Some 29% of California’s population is in Medicaid, though it only accounts for 11.8% of the Golden State budget, well below the national average of 15.8%. But that share is so low only because California spends so much on other things too. New York spends more on Medicaid than Florida, Texas and Pennsylvania—combined.
Medicaid costs over the decade are due to jump 8.1% annually, as required by the Affordable Care Act’s expansion. Without ObamaCare, the yearly rise would still be 6.6%.

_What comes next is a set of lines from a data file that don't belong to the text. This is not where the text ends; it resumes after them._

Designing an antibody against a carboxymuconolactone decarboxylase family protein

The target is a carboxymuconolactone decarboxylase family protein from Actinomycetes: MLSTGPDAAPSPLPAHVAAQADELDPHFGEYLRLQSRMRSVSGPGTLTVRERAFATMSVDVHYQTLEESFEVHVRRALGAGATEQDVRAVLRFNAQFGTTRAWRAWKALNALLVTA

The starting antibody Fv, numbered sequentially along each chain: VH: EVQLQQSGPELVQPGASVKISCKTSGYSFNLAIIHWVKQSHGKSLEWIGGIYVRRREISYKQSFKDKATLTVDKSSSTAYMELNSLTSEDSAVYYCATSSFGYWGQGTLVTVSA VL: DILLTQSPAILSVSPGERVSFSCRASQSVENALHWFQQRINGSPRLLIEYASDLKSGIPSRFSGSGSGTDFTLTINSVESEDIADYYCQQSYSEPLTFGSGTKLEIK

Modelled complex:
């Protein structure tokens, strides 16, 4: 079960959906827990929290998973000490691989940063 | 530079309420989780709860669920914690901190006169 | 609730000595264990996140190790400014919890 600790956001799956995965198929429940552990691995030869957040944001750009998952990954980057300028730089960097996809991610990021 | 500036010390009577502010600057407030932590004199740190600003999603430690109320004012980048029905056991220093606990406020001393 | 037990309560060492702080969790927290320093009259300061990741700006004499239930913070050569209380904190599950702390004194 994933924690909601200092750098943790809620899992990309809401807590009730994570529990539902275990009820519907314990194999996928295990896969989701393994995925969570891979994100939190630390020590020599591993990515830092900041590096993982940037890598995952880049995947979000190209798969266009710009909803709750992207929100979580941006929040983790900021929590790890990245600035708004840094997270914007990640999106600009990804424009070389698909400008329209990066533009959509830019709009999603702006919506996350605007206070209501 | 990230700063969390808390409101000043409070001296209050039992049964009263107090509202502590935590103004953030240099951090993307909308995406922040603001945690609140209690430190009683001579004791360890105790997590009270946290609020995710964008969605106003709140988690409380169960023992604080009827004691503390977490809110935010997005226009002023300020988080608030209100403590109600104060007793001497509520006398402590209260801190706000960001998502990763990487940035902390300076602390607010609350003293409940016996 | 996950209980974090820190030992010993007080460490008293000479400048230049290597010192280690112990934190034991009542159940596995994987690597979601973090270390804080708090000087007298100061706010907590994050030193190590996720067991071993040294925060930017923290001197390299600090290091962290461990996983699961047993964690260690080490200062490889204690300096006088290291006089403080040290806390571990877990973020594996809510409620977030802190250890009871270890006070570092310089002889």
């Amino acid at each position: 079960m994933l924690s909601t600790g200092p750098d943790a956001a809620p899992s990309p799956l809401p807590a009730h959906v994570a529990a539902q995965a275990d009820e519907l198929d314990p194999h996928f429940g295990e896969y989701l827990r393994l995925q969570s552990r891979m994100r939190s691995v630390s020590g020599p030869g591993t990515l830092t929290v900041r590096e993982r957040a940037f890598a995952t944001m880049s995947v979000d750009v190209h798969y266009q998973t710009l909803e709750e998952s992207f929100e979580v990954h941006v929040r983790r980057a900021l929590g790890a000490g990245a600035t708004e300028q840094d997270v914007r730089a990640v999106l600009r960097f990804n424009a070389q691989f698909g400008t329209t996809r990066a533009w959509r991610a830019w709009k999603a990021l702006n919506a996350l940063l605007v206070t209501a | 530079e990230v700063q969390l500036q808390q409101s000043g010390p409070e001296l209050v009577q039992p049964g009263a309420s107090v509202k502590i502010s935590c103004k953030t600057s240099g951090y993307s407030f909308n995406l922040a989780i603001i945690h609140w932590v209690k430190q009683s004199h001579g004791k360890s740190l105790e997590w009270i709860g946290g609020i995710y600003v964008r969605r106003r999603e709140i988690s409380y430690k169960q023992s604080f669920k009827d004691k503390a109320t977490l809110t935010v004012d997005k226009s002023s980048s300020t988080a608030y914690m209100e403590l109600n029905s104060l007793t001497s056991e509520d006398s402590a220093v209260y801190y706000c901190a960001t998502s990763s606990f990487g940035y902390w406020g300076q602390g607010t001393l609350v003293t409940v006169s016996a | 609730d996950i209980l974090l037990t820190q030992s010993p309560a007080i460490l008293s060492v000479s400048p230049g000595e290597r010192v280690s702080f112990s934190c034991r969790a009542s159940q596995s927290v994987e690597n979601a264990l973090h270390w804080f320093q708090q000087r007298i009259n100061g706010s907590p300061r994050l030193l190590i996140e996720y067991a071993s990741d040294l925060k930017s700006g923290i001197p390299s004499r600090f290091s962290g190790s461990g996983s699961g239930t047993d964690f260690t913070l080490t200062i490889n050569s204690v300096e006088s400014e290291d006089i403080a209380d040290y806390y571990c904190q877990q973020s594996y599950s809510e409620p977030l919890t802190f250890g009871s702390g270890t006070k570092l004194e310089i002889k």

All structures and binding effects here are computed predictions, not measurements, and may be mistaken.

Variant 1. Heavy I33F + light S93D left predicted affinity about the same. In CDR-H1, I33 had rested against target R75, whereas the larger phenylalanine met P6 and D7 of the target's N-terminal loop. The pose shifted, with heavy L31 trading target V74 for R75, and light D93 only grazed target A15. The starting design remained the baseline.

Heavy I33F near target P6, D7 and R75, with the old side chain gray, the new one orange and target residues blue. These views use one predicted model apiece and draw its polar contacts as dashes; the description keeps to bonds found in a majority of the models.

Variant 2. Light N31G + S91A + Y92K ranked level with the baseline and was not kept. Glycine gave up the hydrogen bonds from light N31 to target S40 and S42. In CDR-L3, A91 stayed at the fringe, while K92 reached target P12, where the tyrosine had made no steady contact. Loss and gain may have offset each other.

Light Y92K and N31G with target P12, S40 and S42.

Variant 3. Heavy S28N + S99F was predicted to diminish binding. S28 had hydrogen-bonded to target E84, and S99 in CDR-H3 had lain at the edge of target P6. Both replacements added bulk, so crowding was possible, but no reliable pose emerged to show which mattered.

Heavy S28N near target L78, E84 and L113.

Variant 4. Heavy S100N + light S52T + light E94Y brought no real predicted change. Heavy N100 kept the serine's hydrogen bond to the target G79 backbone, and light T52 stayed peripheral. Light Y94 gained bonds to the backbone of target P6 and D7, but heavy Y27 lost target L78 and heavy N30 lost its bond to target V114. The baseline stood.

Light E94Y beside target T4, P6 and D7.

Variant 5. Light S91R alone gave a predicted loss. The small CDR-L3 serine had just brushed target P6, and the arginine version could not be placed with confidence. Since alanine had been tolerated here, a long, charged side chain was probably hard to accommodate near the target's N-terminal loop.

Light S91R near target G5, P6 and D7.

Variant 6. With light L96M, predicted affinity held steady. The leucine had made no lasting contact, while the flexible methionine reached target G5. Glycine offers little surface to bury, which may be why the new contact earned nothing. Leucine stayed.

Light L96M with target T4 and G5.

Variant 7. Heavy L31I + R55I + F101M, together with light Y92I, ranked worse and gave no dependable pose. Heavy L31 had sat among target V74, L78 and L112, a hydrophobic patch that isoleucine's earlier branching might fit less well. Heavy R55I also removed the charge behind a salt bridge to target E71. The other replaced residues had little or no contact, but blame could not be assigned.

Keying off the Volcker-Ravitch report, Robert Samuelson writes on the challenge facing the states:
Created by Congress in 1965, Medicaid is hijacking state politics. Although the federal government covers a majority of costs (typically, 57 percent), the rapid rise in the states’ share compels cuts in other programs or steeper taxes. In the last decade, Medicaid spending has increased at nearly twice the rate of states’ tax revenues, notes the Volcker-Ravitch report. The pressures will only intensify as America ages. Although Medicaid serves primarily a younger population (half are children), two-thirds of its costs stem from the 25 percent of much sicker beneficiaries who are elderly and disabled, reports the Kaiser Family Foundation. An older America will raise these costs and squeeze states’ other services.
This makes no sense. It expands the bias — already entrenched at the federal level — to favor the old over the young, the past over the future. And it underlines the need to control health spending, which increasingly is the crux of the national and state budget problems. In 2011, health spending represented 27 percent of the federal budget, up from 14 percent in 1990. For states, Medicaid spending was 24 percent of spending if all state funds, including federal grants, are counted, and 17 percent if only funds from state taxes are measured.
The Obama administration’s effort to expand Medicaid has further focused attention on states’ fears. Under the Affordable Care Act, Medicaid coverage would be extended to an estimated 17 million Americans. But the Supreme Court ruled that states can’t be forced to join. Some states — headed so far by Republican governors — have indicated they won’t, fearing the added costs. Although the federal government will initially cover those costs, it’s reasonable to worry that some future deficit-reduction package might shift more spending to states.